- _GIVEN DATA_:
□ □ □ □

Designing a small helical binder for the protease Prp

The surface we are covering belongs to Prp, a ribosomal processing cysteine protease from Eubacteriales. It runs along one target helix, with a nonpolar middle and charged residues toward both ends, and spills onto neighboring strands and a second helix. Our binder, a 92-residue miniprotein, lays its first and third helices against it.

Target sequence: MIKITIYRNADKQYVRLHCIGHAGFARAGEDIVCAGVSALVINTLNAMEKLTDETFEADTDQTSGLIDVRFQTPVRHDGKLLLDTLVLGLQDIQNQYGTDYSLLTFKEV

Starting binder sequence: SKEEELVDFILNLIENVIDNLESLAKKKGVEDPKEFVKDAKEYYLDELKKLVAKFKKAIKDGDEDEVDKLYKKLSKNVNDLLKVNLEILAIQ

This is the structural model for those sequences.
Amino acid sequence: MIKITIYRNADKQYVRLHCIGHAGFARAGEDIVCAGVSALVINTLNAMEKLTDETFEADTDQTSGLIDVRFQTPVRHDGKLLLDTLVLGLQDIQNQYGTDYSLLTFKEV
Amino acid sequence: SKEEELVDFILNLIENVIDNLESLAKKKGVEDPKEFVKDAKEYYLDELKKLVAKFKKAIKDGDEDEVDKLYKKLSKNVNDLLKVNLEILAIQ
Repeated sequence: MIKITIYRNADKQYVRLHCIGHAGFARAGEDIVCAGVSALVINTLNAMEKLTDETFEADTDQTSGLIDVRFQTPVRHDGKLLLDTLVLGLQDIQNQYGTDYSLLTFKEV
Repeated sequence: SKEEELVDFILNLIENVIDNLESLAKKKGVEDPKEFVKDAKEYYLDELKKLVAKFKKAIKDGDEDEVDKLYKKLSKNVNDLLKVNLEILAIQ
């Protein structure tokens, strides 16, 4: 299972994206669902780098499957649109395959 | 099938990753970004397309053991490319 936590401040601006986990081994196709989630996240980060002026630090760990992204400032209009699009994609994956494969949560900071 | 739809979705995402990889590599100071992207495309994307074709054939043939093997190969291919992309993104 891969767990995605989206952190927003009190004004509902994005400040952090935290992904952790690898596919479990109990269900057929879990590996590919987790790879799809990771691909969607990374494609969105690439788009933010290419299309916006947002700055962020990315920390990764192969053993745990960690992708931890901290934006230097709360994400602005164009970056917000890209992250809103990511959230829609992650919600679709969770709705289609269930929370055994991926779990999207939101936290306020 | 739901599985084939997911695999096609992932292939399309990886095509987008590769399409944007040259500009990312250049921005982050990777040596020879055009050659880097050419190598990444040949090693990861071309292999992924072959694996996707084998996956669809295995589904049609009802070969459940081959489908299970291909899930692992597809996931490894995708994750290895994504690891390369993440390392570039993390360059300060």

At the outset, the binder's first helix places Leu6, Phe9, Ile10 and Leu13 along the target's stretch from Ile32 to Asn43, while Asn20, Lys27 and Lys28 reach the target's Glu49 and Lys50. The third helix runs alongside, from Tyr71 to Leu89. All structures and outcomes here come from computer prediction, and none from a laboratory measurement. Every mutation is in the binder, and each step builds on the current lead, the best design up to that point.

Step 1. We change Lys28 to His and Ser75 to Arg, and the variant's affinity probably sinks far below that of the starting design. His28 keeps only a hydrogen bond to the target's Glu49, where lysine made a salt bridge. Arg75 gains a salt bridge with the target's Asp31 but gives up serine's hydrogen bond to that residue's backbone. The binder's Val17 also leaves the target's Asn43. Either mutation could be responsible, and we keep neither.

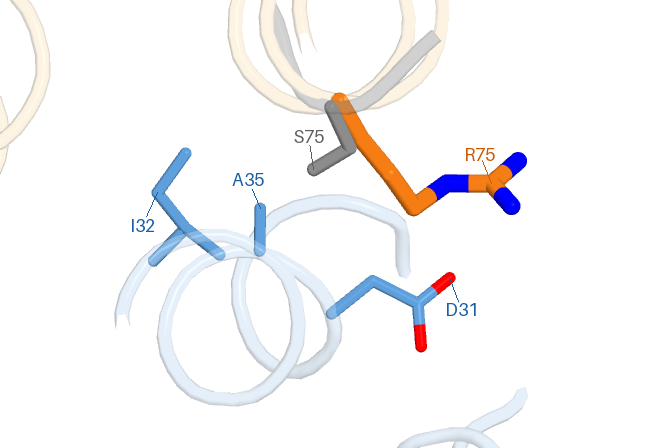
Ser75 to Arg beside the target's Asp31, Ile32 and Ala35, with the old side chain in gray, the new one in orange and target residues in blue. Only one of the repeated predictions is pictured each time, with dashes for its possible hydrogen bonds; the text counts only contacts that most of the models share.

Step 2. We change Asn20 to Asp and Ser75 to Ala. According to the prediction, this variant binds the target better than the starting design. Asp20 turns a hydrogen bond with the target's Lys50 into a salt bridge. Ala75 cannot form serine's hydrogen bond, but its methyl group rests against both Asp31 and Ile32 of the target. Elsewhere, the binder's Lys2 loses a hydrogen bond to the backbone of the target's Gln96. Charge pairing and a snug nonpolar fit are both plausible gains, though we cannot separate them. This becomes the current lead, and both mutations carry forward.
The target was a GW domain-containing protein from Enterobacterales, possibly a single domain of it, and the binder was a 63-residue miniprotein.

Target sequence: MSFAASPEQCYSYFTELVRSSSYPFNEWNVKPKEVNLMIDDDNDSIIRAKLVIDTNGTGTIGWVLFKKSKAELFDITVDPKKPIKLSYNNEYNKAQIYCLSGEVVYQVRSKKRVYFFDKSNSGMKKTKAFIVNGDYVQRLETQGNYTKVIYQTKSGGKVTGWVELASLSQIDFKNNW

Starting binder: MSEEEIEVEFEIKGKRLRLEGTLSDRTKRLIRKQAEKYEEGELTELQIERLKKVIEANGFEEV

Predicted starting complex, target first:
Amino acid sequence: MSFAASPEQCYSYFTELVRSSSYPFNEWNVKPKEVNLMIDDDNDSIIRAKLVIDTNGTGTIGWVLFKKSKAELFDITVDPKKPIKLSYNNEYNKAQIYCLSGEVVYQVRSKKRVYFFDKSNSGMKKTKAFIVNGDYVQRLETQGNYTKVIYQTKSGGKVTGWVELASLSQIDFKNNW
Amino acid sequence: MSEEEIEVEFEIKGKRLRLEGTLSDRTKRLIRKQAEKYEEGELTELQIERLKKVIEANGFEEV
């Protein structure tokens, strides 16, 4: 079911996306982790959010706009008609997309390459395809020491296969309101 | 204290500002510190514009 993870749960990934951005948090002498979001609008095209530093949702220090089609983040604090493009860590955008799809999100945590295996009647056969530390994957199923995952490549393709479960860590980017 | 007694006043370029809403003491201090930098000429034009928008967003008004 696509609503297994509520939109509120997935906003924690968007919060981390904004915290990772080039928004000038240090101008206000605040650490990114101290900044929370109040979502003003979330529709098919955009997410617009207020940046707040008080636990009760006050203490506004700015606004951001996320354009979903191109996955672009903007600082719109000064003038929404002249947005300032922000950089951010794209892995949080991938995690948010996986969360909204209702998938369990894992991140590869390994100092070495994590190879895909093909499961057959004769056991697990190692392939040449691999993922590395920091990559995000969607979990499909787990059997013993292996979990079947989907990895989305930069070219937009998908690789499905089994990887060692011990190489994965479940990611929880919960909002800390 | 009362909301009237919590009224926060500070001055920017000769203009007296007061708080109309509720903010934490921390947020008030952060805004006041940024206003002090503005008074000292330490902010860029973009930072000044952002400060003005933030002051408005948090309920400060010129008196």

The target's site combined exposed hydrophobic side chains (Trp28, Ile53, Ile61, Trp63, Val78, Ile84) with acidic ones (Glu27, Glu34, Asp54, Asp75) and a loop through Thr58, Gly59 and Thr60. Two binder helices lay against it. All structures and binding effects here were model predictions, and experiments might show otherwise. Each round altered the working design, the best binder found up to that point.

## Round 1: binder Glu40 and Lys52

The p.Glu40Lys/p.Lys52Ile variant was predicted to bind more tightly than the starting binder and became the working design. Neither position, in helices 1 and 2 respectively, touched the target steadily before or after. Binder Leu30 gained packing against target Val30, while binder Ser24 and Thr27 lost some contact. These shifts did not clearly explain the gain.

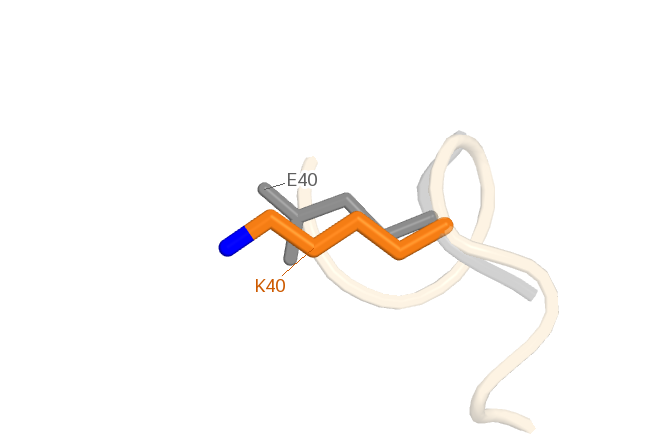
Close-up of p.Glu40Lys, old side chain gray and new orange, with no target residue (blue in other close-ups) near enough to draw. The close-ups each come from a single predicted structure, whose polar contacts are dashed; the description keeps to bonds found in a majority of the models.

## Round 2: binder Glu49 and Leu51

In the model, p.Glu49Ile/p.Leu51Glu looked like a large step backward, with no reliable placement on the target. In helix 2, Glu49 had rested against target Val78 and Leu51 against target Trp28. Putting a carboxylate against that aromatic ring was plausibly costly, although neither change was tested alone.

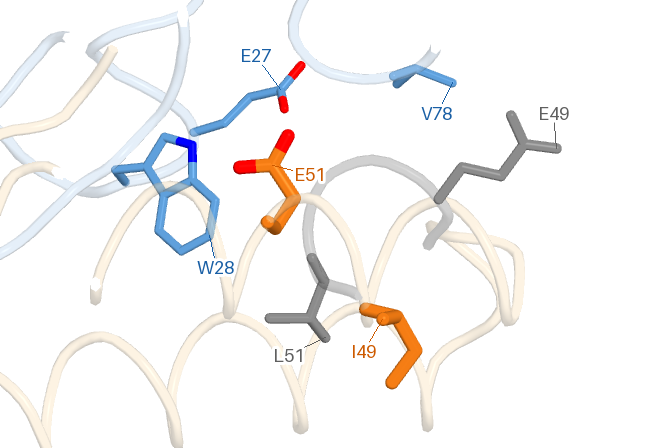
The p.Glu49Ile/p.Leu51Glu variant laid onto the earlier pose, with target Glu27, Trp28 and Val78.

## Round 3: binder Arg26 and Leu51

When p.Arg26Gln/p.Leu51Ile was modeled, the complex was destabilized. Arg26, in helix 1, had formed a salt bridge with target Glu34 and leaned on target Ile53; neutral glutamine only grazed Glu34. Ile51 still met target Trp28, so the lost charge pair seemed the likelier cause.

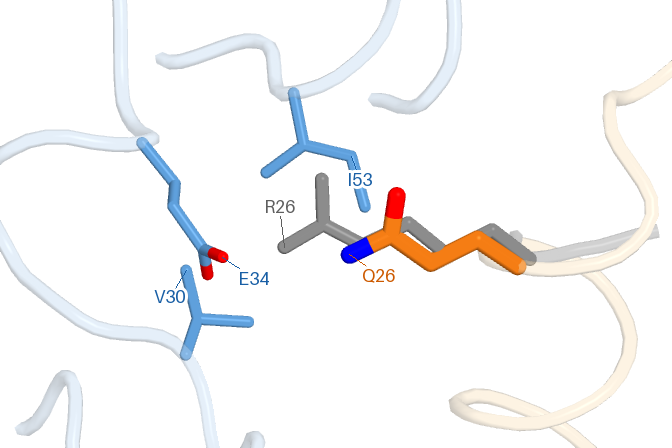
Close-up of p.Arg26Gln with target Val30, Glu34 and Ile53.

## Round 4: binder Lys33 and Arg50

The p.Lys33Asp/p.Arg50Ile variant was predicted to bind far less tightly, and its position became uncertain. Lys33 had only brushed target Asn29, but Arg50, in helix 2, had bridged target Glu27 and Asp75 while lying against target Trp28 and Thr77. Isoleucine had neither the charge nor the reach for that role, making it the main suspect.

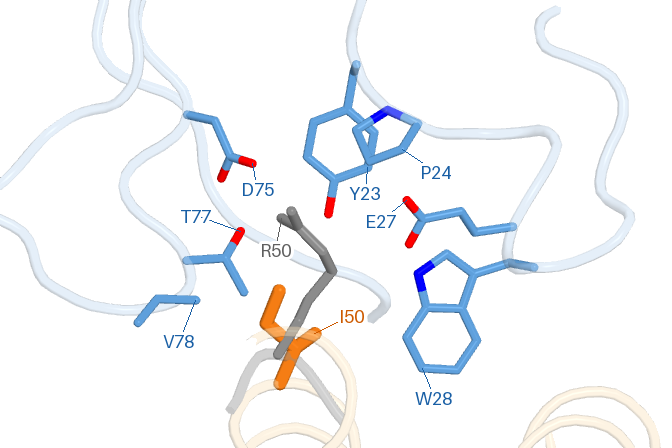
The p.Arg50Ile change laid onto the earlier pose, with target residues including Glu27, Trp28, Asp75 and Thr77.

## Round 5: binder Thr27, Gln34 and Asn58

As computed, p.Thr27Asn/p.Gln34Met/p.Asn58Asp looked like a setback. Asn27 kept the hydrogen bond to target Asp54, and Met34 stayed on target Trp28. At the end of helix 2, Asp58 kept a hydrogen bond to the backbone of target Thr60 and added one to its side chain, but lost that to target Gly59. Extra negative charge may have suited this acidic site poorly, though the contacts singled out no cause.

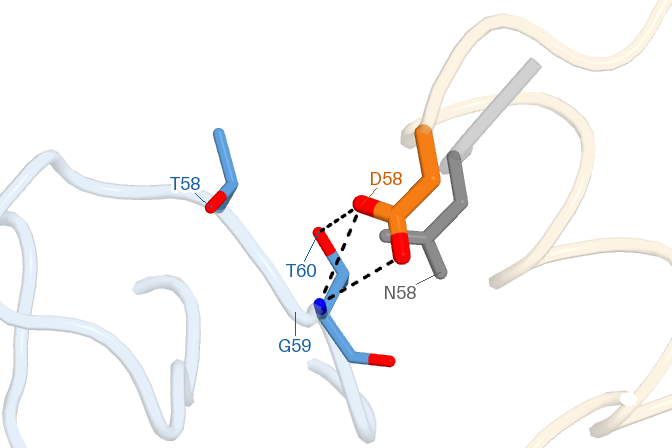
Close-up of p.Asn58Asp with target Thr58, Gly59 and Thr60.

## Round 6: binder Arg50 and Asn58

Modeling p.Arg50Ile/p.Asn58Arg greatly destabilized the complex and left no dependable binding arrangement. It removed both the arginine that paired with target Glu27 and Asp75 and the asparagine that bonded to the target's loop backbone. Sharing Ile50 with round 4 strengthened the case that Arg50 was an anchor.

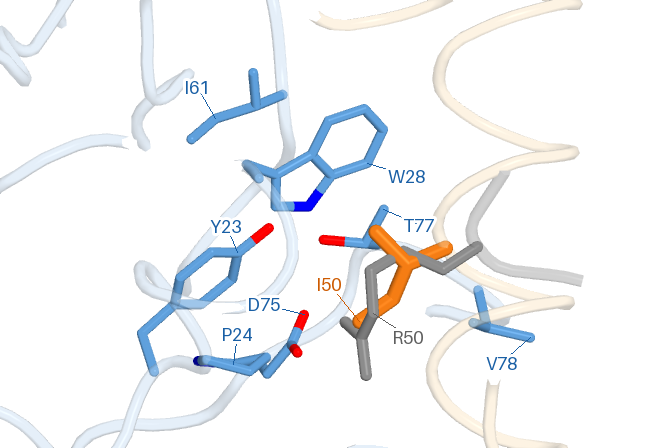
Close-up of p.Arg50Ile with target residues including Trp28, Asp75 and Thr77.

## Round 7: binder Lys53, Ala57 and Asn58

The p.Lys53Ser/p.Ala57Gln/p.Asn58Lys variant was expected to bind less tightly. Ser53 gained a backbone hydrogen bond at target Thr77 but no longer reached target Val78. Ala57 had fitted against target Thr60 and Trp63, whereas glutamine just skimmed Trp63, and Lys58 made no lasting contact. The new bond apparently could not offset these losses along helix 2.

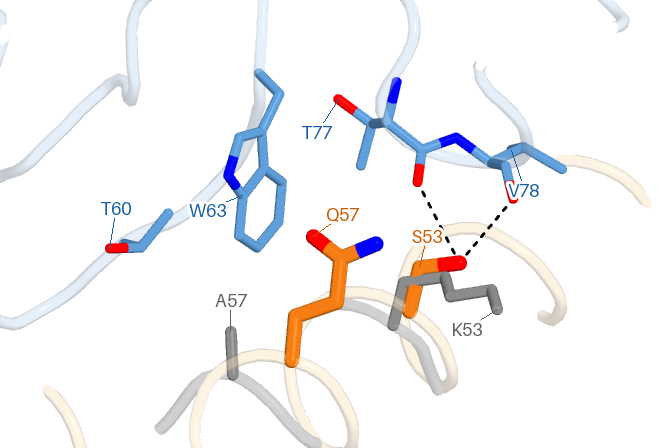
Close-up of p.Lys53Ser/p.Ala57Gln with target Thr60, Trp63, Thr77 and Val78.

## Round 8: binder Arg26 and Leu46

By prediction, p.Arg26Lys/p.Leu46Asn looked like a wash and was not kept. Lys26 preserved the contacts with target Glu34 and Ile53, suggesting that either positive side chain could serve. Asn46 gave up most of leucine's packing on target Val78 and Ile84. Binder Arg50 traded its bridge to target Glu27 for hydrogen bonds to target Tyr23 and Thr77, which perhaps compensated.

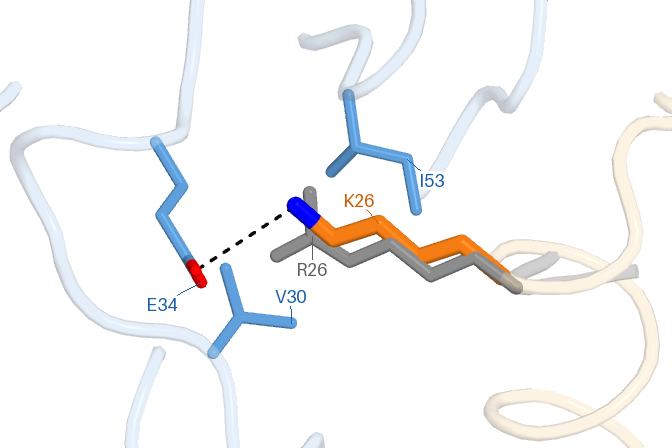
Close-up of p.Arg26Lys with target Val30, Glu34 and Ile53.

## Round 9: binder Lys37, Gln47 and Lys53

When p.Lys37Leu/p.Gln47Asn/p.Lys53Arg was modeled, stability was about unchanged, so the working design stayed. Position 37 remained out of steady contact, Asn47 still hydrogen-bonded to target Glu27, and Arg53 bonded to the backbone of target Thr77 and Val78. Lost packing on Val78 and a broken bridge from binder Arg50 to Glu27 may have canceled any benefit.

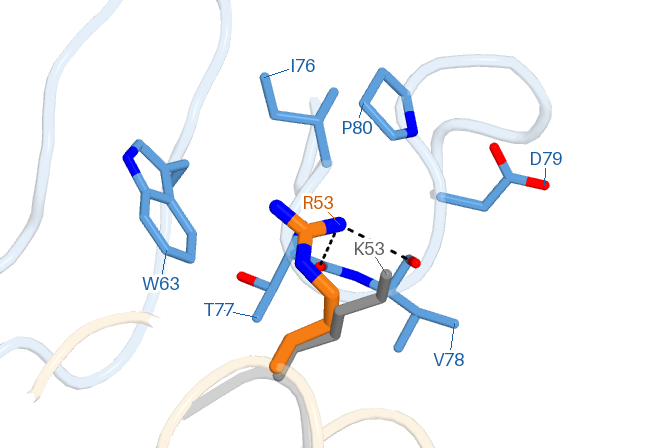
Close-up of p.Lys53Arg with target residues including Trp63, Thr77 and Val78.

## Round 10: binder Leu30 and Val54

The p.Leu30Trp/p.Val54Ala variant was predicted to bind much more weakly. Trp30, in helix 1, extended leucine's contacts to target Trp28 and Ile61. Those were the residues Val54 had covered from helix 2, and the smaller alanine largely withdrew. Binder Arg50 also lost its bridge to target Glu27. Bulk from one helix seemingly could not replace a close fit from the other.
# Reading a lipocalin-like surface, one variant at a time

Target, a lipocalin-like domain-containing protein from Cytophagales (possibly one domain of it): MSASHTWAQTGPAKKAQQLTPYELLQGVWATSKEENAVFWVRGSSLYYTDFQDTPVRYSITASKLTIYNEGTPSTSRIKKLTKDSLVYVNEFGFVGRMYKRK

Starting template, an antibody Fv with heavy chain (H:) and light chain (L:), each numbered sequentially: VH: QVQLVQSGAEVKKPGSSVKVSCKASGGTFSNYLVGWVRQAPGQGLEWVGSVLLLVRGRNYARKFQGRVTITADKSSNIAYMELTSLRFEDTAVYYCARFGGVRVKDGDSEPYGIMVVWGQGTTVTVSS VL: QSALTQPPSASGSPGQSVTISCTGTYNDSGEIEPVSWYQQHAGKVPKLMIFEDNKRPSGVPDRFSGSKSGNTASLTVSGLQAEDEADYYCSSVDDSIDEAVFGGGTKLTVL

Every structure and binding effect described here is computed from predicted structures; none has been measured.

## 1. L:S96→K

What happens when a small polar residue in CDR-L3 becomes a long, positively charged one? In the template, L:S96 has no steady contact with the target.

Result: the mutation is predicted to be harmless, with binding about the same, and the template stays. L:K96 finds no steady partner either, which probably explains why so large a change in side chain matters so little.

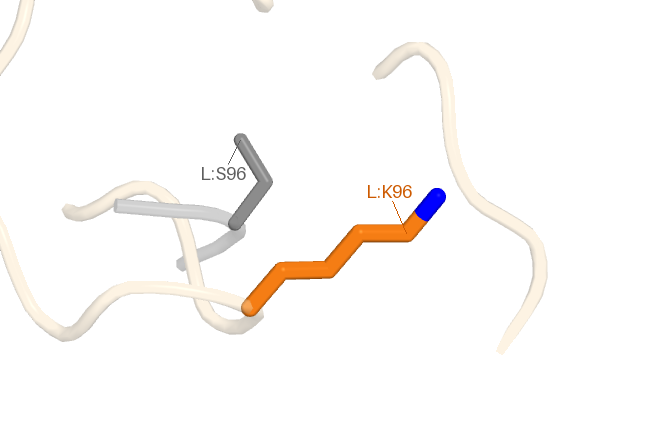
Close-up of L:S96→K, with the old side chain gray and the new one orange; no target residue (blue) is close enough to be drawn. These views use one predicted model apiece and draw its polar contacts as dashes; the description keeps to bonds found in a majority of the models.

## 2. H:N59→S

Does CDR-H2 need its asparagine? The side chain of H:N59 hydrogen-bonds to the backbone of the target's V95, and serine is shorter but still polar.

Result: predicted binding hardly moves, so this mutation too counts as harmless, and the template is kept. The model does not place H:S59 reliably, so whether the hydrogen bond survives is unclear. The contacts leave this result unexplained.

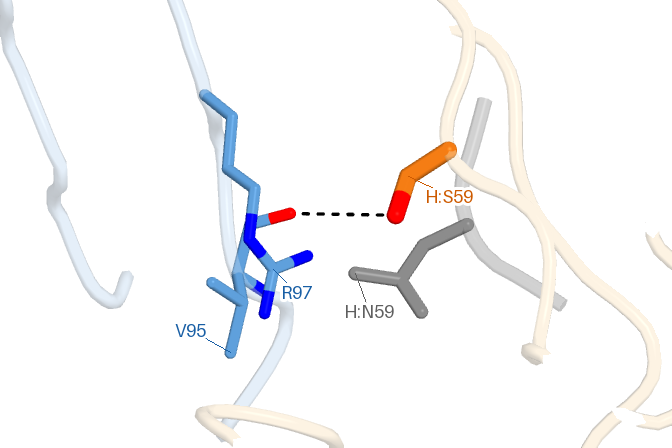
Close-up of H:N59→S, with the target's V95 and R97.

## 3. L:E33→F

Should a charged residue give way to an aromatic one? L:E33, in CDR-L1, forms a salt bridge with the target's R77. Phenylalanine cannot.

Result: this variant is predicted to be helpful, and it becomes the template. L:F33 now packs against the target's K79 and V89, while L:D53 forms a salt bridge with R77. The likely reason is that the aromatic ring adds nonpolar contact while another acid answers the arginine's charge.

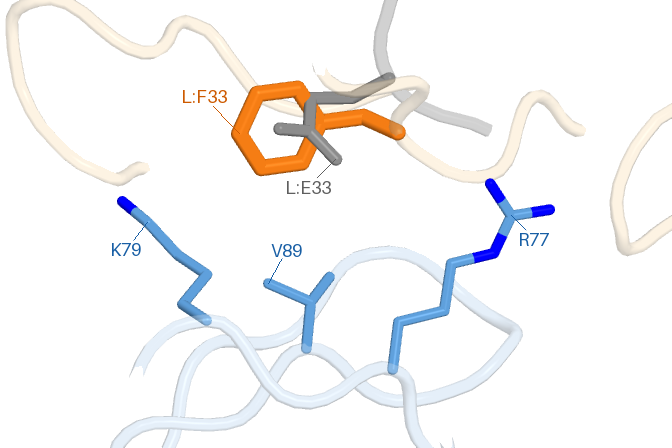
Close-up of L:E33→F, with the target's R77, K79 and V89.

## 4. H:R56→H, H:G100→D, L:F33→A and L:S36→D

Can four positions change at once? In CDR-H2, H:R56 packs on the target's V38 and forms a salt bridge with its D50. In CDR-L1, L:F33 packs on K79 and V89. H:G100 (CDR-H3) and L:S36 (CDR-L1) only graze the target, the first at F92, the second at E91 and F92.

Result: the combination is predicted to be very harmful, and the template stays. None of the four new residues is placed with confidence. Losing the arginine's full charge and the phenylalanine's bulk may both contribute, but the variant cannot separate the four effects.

□ □ □ □

- _TASK DESCRIPTION_:
Make a copy of each line in the records that has the word "stays".

- _TASK RESPONSE_:
Result: the mutation is predicted to be harmless, with binding about the same, and the template stays. L:K96 finds no steady partner either, which probably explains why so large a change in side chain matters so little.
Result: the combination is predicted to be very harmful, and the template stays. None of the four new residues is placed with confidence. Losing the arginine's full charge and the phenylalanine's bulk may both contribute, but the variant cannot separate the four effects.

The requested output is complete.